なおダンパ試験機の装置及び測定条件は以下のとおりである。
・測定装置:垂直加振機((株)東京衡機)
・振幅種:sin波
・周波数:1Hz
・振幅幅:±40mm
・印加電圧:5kV
・温度計測:シース熱電対 Kタイプ
・測定温度:30℃~85℃
なお実施例で使用した電気粘性流体ダンパシステムでは、50Wの電源を使用し、最大5,000Vを印加するため、10mAを上限電流値とした。
また測定は、ダンパ試験機を測定温度に設定し、静置状態で安定させた後、電源投入後2分程度を経過した後に行った。
図7に、電気粘性流体ダンパに5kVの電圧を印加した際の、ダンパ温度(横軸)に対する電流値の値(横軸)を示す。

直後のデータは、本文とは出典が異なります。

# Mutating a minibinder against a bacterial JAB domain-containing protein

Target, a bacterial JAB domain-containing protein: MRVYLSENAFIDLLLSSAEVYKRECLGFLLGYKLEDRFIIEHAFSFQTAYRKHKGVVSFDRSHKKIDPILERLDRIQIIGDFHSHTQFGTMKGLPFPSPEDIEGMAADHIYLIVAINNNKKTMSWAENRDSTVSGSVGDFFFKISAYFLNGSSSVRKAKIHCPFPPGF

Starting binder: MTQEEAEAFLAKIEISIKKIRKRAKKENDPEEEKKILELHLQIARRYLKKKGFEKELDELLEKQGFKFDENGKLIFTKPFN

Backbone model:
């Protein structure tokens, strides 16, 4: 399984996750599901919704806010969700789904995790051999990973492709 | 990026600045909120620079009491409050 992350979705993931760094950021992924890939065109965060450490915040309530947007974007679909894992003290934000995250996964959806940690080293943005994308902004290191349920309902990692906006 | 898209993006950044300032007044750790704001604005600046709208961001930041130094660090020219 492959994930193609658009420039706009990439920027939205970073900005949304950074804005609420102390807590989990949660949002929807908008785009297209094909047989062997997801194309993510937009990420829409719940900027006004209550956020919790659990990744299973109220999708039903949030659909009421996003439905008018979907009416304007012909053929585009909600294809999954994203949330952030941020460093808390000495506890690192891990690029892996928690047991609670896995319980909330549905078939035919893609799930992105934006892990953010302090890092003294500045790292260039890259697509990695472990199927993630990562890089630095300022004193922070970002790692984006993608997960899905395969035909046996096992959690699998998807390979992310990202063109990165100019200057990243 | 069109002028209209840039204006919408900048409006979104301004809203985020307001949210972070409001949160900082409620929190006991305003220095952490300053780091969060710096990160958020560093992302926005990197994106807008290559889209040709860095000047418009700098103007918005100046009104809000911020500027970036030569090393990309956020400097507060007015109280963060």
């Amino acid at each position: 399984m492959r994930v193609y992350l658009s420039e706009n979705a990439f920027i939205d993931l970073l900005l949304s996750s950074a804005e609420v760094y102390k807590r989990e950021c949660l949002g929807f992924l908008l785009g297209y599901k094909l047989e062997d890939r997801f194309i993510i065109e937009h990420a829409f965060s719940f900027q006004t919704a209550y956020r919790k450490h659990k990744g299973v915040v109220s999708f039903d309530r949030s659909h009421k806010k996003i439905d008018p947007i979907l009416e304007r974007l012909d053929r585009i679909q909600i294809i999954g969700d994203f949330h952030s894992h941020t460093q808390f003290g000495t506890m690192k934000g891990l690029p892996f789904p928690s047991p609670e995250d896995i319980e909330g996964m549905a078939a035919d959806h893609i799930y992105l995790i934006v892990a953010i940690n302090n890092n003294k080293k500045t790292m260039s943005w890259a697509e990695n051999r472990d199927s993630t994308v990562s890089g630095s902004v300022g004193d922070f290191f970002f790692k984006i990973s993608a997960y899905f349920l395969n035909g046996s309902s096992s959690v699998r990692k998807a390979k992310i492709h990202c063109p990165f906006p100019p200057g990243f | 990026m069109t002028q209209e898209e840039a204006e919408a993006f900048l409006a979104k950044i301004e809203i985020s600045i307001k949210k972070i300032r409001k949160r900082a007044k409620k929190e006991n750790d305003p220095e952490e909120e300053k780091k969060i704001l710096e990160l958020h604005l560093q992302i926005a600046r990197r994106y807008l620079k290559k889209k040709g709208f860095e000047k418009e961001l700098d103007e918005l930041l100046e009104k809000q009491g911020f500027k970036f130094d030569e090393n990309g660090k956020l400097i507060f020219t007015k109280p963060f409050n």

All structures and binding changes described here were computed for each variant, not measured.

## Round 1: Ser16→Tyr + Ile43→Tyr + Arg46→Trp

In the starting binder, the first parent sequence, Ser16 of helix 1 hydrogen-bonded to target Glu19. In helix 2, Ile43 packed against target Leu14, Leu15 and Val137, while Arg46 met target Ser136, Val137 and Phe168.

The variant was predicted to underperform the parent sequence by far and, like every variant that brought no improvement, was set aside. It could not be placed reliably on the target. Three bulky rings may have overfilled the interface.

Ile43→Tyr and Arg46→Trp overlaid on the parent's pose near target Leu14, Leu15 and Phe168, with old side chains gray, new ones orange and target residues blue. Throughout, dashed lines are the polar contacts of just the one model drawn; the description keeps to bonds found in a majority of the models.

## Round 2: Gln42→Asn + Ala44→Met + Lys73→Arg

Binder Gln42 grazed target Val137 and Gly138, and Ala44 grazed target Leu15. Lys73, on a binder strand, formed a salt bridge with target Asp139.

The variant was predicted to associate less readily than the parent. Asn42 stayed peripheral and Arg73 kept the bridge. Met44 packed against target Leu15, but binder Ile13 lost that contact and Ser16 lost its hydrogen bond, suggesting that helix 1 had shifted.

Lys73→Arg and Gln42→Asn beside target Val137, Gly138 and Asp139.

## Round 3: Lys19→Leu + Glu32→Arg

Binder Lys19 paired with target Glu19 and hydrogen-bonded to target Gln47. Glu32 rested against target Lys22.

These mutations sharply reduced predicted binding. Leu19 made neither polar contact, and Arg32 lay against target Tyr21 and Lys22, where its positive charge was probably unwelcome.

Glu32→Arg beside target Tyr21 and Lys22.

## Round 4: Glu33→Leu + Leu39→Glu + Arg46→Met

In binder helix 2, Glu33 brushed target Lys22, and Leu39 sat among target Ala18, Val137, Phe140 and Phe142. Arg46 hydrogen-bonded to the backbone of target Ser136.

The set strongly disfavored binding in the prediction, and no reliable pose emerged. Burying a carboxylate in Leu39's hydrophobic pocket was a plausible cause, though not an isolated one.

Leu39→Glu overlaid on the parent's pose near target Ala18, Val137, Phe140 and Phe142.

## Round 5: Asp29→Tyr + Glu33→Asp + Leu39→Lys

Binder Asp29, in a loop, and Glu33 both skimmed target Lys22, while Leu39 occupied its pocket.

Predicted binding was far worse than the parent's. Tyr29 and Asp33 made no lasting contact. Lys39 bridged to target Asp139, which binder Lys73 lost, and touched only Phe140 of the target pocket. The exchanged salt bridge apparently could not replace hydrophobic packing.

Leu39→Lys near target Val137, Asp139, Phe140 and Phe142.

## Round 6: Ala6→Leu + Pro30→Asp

なお実施例はアルコキシ基を有する乳化剤1を用いた処
方1の電気粘性流体、比較例は処方3の電気粘性流体を用いた結果を示す。
電気粘性流体は、温度の上昇に応じて粘度(流通抵抗)が減少し電流が流れやすくなり、電圧印加時に電流値が急激に上昇する傾向を示す。
図7に示すように、アルコキシ基を有する乳化剤1を非使用とした比較例の電気粘性流体では、約65℃で上限値の10mAに達する一方、アルコキシ基を有する乳化剤1を用いた実施例の電気粘性流体では、約85℃で上限値に達し、比較例の使用温度範囲より、約20℃高温側でダンパシステムを使用できることが確認された。
11 ERFダンパ(電気粘性流体ダンパ)、12 内筒(シリンダ)、13 外筒、20 ピストン、23 ピストンロッド、14 中間筒(電極)

Claims (4)

  1. 電気絶縁媒質中にポリウレタン粒子が分散された電気粘性流体であって、
    前記ポリウレタン粒子は、分子又はイオンの形態で、該粒子中に内包される、又は該粒子表面に付着した、少なくとも1種類の電解質を含有し、
    前記ポリウレタン粒子は、ポリオール類とイソシアネート類とアルコキシ基を有する乳化剤とを含有する混合物の反応生成物であることを特徴とする電気粘性流体。
  2. 前記アルコキシ基は、メトキシ基又はエトキシ基である、請求項1に記載の電気粘性流体。
  3. 前記混合物中、前記乳化剤は、前記電気絶縁媒質の質量に対して1~1.5質量%の割合で配合されることを特徴とする、請求項1または請求項2に記載の電気粘性流体。
  4. 電気絶縁媒質中にポリウレタン粒子が分散された電気粘性流体であって、
    前記ポリウレタン粒子は、分子又はイオンの形態で、該粒子中に内包される、又は該粒子表面に付着した、少なくとも1種類の電解質を含有し、
    前記ポリウレタン粒子は、ポリオール類とイソシアネート類とアルコキシ基を有する乳化剤とを含有する混合物の反応生成物である電気粘性流体を封入したことを特徴とする、電気粘性流体ダンパ。